Etiology.—Nearly all cases of aortitis are preceded by some one of the infectious diseases,—typhoid fever, diphtheria, scarlet fever, tuberculosis, and others of the same class. Syphilis, rheumatism, and alcoholism are also important factors in producing' the disease. It may be an extension of endocarditis.
Pathology.—The morbid changes are so similar to those of acute endocarditis that a minute description of the pathological changes are unnecessary. As a result of increased cell proliferation, there is a thickening of the intima, some points of which are more pronounced than others, and these local spots may be covered by fibrinous deposits. These excrescences vary from the size of a shot to that of a cherry. Ulceration may follow, and portions of these fibrinous masses floating off may give rise to embolic infarcts.

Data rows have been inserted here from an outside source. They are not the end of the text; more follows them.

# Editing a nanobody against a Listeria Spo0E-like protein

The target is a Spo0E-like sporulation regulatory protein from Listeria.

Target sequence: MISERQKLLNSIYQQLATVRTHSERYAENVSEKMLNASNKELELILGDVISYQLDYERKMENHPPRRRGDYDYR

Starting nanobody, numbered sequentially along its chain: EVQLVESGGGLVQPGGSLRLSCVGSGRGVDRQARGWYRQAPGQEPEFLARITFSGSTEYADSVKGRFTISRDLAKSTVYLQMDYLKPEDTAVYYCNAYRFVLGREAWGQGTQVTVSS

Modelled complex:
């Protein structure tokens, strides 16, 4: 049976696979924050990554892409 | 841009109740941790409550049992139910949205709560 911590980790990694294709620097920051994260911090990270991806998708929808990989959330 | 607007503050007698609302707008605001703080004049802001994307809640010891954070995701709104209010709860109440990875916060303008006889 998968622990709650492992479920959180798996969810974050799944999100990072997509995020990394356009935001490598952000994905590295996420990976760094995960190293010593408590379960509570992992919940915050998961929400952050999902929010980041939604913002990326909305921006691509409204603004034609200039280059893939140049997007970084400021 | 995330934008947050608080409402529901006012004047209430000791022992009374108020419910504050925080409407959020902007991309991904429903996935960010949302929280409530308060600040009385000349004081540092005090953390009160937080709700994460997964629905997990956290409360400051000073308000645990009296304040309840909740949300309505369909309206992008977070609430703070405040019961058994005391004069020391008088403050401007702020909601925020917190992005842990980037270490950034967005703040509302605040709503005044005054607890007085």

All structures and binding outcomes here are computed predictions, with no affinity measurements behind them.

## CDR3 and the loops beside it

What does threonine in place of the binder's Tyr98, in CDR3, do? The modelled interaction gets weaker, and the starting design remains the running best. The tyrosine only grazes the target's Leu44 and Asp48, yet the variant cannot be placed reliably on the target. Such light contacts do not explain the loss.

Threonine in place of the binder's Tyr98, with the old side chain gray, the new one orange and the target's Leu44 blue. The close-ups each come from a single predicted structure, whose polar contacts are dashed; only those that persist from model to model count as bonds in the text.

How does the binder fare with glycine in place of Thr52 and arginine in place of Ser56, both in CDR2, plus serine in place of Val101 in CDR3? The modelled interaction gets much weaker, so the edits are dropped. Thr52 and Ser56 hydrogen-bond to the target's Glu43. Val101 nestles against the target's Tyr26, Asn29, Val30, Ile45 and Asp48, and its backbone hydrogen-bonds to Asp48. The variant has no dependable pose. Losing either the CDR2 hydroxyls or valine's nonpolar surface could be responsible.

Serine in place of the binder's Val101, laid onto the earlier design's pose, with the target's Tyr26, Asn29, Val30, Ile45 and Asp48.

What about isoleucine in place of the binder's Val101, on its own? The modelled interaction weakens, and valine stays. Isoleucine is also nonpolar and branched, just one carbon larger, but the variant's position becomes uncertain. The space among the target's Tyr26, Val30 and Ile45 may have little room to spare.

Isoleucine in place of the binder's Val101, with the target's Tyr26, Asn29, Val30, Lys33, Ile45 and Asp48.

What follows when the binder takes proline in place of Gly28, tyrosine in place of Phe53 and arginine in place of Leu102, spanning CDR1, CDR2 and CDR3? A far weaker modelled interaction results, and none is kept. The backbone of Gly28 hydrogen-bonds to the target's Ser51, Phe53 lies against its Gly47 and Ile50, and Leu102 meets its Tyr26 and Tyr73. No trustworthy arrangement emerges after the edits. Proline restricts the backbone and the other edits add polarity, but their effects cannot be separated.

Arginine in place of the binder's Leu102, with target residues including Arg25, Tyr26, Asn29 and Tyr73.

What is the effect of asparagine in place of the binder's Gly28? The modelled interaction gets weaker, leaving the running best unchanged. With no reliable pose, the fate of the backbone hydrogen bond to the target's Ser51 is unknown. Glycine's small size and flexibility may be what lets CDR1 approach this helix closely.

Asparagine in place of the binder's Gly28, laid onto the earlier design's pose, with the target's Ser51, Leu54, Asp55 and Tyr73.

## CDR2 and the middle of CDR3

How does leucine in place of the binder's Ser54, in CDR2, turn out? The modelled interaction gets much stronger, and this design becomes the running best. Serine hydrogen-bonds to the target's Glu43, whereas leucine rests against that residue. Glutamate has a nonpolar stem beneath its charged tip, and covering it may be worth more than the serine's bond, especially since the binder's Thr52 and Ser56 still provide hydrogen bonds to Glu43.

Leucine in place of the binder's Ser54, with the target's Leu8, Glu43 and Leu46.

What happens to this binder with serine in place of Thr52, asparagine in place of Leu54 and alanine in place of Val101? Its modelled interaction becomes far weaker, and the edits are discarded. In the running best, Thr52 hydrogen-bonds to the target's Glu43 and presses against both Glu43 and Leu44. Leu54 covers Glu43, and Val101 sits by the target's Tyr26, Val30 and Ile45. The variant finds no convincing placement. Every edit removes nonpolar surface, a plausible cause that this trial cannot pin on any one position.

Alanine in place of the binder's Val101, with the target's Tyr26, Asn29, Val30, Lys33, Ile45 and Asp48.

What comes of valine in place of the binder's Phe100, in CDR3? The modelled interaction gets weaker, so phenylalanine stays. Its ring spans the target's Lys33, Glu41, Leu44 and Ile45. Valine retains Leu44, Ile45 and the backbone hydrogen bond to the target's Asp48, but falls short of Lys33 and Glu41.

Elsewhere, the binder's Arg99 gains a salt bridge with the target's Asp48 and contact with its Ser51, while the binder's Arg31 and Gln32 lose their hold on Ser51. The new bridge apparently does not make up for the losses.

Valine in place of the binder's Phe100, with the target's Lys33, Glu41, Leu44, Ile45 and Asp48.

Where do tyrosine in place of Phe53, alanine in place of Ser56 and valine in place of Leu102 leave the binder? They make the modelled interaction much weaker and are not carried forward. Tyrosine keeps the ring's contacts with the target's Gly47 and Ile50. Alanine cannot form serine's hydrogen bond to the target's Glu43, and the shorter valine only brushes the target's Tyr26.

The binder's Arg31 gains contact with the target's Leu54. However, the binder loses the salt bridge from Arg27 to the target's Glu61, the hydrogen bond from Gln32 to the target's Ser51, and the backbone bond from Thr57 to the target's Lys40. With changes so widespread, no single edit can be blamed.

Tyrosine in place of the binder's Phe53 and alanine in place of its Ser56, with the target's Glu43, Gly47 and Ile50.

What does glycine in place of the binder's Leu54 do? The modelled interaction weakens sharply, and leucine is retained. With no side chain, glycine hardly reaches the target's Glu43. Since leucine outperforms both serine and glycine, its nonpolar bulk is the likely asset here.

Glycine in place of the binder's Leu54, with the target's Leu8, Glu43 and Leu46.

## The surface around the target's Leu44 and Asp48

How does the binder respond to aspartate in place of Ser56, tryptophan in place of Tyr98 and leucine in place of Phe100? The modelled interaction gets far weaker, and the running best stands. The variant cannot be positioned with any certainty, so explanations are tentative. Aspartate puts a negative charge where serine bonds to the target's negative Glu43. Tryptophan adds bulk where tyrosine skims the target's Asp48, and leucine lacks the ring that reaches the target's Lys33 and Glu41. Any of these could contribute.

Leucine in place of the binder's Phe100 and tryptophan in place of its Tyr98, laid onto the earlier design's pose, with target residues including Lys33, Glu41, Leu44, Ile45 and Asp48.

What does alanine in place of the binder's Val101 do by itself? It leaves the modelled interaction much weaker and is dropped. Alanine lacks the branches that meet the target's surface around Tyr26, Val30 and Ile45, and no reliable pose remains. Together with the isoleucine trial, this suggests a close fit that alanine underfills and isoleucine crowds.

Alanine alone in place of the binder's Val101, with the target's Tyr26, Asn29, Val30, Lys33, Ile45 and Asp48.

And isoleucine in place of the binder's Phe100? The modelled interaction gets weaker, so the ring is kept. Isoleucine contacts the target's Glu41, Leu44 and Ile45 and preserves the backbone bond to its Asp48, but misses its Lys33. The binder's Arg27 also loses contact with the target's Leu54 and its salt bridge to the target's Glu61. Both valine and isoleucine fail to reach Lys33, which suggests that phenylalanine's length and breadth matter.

Symptoms.—The local symptoms are usually characterized by pain, more or less severe, in the precordial region, or it takes the form of a tenderness and soreness on pressure in the sub-sternal region.
Sometimes the pain is intense, resembling angina pectoris.

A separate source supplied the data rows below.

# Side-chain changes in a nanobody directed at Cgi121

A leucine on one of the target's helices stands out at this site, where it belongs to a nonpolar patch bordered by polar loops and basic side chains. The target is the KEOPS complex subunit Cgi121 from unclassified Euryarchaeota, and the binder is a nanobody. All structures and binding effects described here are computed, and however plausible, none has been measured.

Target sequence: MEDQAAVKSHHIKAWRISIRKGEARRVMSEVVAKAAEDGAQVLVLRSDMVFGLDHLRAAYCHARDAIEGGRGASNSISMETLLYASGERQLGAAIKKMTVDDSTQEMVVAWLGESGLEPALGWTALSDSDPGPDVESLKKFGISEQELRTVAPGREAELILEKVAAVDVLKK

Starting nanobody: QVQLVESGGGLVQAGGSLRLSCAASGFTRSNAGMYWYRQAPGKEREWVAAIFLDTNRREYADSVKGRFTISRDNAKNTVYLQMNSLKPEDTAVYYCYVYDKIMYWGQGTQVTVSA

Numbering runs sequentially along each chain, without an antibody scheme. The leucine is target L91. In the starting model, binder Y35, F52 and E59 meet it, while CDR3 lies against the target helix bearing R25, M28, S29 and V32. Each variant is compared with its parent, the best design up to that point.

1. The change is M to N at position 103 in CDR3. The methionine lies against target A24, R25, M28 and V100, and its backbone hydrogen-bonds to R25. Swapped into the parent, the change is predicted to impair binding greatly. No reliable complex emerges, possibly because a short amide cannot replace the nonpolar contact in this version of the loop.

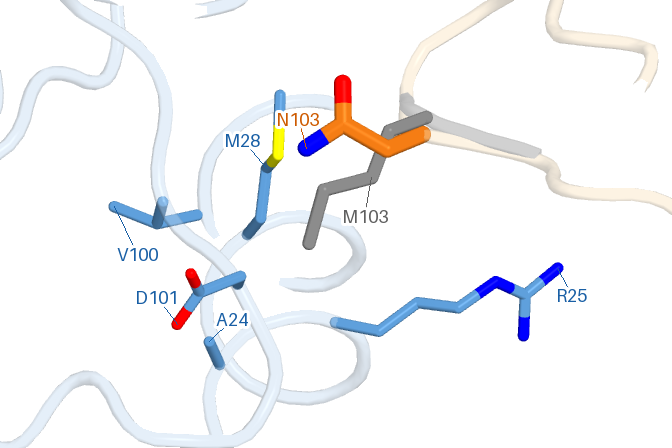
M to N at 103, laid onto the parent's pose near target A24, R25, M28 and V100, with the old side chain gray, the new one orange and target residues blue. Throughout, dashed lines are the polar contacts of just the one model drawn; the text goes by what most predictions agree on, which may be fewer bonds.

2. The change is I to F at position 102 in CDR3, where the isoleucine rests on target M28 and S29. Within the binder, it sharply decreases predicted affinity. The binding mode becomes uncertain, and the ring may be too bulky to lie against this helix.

There is usually some fever, though never marked unless embolism occurs; in such cases, rigors, night-sweats, and a high temperature curve, with prostration, will be the additional symptoms.
Palpitation is not uncommon, and a cardiac murmur may be heard over the region of the aorta.
Diagnosis.—A positive diagnosis' is almost impossible. The thoracic pain, more diffuse than in endocarditis, and the high seat of the murmur, would suggest aortitis.
Prognosis.—The prognosis is always unfavorable, as a fatal embolism or rupture of the aorta may occur without warning at any time.
Treatment.—The treatment will be along the same lines recommended for acute endocarditis, and will consist of rest, an easily digested diet, and the indicated remedy.